**WORK REQUEST**
With the pictures omitted, repeat exactly the lines below starting with the line that has "Leu32 contacted target" and going on through the line that has "## Step 11: Ser30Asn + Thr102Ser".

Records excerpted from a collection:
== Segment start ==
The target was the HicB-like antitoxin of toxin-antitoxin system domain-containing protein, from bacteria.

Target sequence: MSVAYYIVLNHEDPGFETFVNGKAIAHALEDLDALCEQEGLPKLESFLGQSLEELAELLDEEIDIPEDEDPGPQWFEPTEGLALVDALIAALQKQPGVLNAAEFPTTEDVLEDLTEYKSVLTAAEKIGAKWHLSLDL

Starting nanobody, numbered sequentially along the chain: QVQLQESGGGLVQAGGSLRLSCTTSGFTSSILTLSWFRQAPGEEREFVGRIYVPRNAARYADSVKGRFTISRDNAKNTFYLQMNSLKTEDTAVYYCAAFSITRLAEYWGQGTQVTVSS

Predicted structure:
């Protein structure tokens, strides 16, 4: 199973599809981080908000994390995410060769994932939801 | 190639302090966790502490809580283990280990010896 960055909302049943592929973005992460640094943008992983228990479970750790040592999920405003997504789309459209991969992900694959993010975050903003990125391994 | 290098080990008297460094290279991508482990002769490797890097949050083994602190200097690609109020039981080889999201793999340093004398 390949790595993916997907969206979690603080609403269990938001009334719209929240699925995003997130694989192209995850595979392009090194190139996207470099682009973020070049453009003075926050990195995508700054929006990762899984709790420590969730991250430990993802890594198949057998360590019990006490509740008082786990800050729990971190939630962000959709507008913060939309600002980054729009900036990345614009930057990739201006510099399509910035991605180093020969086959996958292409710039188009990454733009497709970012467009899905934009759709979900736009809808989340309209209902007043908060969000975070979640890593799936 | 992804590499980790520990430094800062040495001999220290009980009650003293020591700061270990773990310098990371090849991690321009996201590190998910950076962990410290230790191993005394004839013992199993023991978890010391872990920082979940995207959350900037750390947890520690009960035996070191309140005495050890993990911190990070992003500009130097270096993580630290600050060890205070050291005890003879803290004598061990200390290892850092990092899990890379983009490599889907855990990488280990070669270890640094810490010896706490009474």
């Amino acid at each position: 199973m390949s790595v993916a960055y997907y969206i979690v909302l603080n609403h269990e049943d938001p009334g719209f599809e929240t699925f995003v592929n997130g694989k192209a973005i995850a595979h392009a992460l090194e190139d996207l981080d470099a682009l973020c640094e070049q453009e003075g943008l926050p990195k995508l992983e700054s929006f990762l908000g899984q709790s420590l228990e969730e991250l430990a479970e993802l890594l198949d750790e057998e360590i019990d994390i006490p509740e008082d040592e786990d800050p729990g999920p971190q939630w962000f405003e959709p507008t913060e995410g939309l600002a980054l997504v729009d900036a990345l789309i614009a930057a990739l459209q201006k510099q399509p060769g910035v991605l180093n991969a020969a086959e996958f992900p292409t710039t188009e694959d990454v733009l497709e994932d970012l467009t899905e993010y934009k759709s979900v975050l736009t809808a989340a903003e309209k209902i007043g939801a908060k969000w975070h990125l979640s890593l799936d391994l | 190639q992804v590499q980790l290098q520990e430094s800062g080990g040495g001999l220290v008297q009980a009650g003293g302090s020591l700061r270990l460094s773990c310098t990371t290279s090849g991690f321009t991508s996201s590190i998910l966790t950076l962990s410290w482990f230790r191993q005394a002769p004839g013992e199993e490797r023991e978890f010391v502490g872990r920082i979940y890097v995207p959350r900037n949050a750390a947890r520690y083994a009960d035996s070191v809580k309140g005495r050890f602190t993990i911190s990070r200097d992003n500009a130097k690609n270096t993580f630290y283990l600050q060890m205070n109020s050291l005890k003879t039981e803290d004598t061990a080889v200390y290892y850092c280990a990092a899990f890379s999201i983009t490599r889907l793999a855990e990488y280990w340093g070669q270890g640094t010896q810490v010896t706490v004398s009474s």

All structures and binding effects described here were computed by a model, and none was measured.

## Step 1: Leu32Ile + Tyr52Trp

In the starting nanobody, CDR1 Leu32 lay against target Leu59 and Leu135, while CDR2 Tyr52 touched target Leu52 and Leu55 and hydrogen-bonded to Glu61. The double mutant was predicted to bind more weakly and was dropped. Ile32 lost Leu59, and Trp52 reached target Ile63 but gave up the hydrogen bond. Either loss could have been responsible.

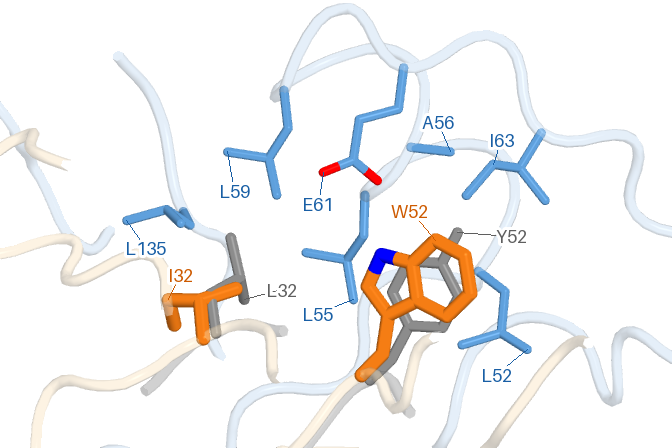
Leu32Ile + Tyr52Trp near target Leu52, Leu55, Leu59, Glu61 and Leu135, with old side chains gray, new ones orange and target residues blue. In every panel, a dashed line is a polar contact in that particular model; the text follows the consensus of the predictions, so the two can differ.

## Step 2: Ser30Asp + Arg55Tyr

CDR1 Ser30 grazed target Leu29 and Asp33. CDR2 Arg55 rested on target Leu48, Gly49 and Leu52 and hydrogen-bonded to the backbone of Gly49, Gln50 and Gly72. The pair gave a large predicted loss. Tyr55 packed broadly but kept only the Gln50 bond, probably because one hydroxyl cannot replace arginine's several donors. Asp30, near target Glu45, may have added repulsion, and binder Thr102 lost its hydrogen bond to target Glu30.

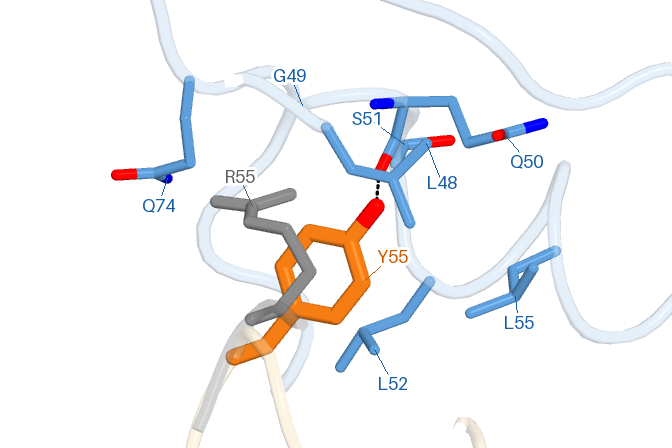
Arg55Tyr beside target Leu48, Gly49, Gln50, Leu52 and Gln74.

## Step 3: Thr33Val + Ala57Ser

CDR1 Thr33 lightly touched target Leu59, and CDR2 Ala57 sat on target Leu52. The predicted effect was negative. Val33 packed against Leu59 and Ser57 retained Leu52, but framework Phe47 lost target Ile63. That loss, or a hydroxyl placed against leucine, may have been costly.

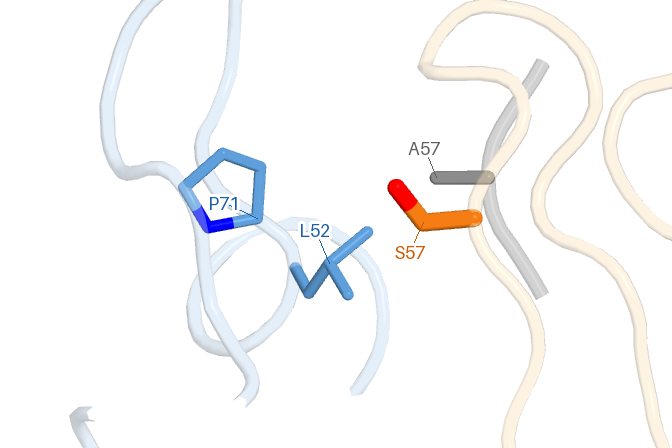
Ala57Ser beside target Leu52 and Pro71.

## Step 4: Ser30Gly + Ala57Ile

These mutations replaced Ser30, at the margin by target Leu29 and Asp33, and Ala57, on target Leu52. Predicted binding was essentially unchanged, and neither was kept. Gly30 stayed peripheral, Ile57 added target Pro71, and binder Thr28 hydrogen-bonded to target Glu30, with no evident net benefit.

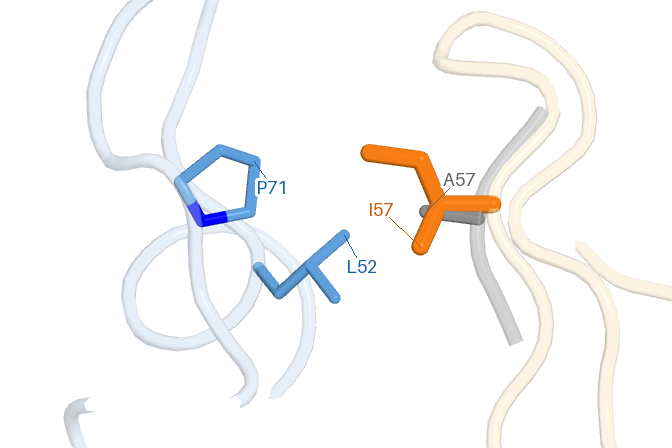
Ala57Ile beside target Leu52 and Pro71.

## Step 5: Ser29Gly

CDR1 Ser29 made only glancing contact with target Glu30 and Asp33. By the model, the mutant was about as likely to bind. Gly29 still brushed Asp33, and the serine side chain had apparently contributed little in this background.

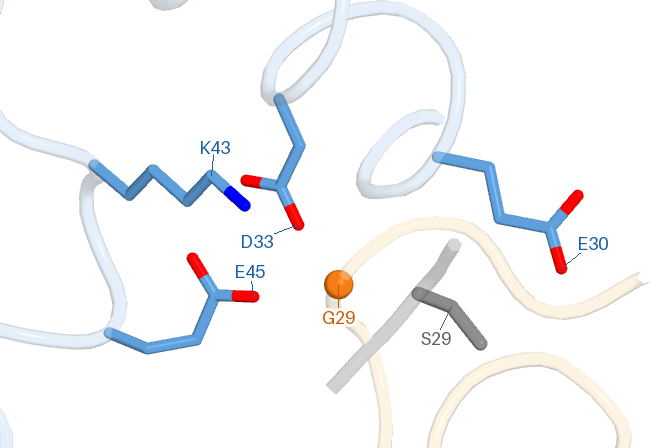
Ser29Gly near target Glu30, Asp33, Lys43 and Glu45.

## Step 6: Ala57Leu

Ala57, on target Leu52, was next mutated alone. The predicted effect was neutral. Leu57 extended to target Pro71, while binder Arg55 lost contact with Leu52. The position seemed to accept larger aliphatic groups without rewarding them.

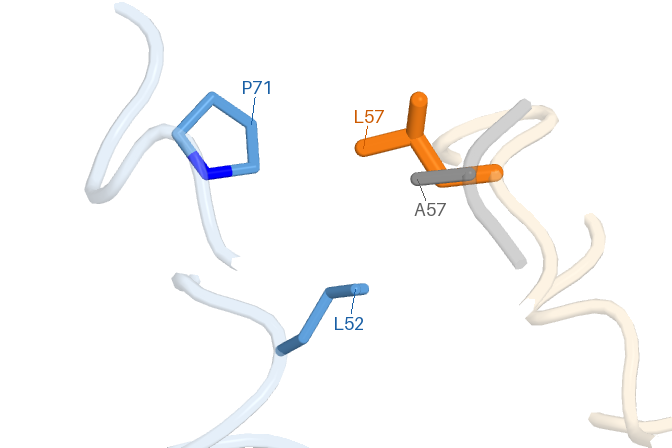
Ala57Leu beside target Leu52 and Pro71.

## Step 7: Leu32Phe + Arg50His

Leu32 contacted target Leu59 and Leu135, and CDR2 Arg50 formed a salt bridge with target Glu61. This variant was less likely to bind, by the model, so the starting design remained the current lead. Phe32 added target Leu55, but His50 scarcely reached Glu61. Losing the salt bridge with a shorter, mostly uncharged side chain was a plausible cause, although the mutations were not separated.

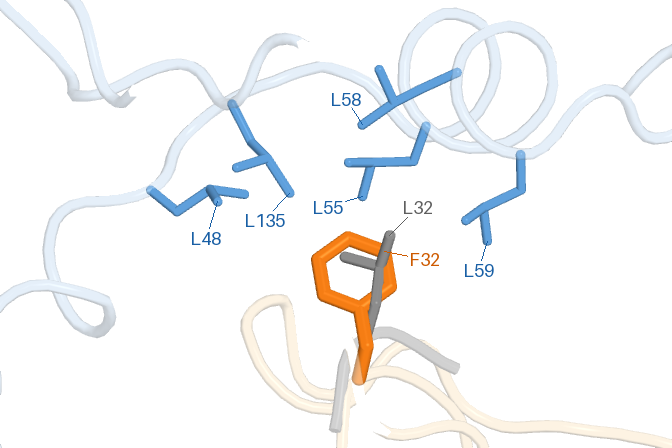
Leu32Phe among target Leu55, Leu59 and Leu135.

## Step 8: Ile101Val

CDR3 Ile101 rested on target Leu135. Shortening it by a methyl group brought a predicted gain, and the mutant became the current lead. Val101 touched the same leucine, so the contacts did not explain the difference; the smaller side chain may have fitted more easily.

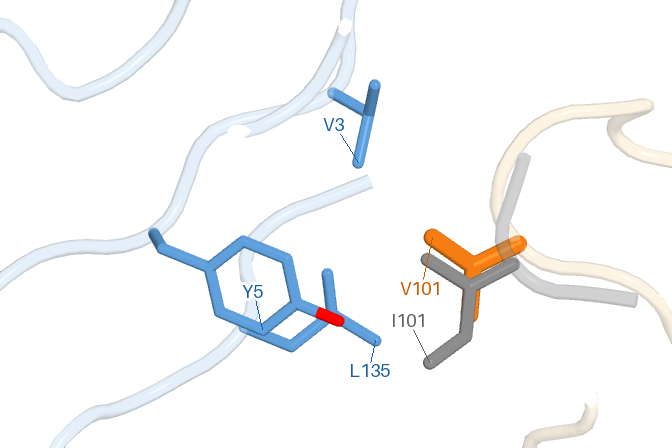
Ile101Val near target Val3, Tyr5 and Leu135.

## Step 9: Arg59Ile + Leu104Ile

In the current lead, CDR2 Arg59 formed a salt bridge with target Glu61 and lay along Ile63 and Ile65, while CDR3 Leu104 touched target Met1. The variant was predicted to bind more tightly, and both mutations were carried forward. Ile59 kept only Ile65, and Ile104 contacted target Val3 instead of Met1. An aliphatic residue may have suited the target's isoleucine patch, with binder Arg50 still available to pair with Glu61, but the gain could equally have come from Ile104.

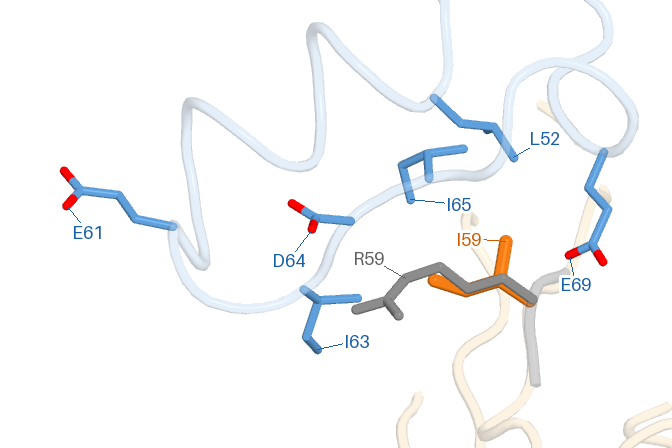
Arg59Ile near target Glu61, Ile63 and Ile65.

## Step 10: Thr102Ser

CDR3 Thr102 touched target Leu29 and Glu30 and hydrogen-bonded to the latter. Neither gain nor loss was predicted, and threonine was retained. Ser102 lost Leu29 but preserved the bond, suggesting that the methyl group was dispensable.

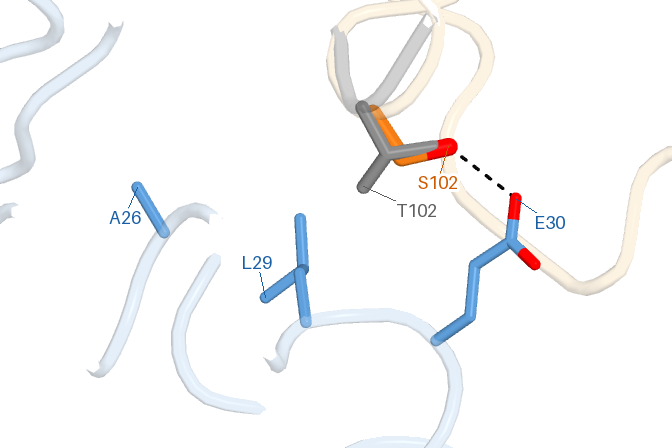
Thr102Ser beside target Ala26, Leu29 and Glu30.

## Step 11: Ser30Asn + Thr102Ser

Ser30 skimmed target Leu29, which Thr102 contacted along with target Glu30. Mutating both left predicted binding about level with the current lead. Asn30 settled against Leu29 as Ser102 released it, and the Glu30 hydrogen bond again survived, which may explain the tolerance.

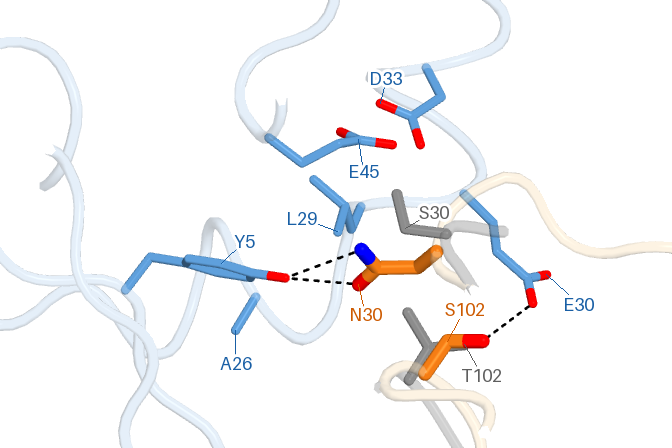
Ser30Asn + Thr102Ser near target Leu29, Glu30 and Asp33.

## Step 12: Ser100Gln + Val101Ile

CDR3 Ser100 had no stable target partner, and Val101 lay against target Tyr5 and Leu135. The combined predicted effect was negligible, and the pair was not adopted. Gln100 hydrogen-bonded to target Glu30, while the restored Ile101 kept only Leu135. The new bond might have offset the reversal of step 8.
== Segment end ==
**TASK RESULT**
Leu32 contacted target Leu59 and Leu135, and CDR2 Arg50 formed a salt bridge with target Glu61. This variant was less likely to bind, by the model, so the starting design remained the current lead. Phe32 added target Leu55, but His50 scarcely reached Glu61. Losing the salt bridge with a shorter, mostly uncharged side chain was a plausible cause, although the mutations were not separated.

Leu32Phe among target Leu55, Leu59 and Leu135.

## Step 8: Ile101Val

CDR3 Ile101 rested on target Leu135. Shortening it by a methyl group brought a predicted gain, and the mutant became the current lead. Val101 touched the same leucine, so the contacts did not explain the difference; the smaller side chain may have fitted more easily.

Ile101Val near target Val3, Tyr5 and Leu135.

## Step 9: Arg59Ile + Leu104Ile

In the current lead, CDR2 Arg59 formed a salt bridge with target Glu61 and lay along Ile63 and Ile65, while CDR3 Leu104 touched target Met1. The variant was predicted to bind more tightly, and both mutations were carried forward. Ile59 kept only Ile65, and Ile104 contacted target Val3 instead of Met1. An aliphatic residue may have suited the target's isoleucine patch, with binder Arg50 still available to pair with Glu61, but the gain could equally have come from Ile104.

Arg59Ile near target Glu61, Ile63 and Ile65.

## Step 10: Thr102Ser

CDR3 Thr102 touched target Leu29 and Glu30 and hydrogen-bonded to the latter. Neither gain nor loss was predicted, and threonine was retained. Ser102 lost Leu29 but preserved the bond, suggesting that the methyl group was dispensable.

Thr102Ser beside target Ala26, Leu29 and Glu30.

## Step 11: Ser30Asn + Thr102Ser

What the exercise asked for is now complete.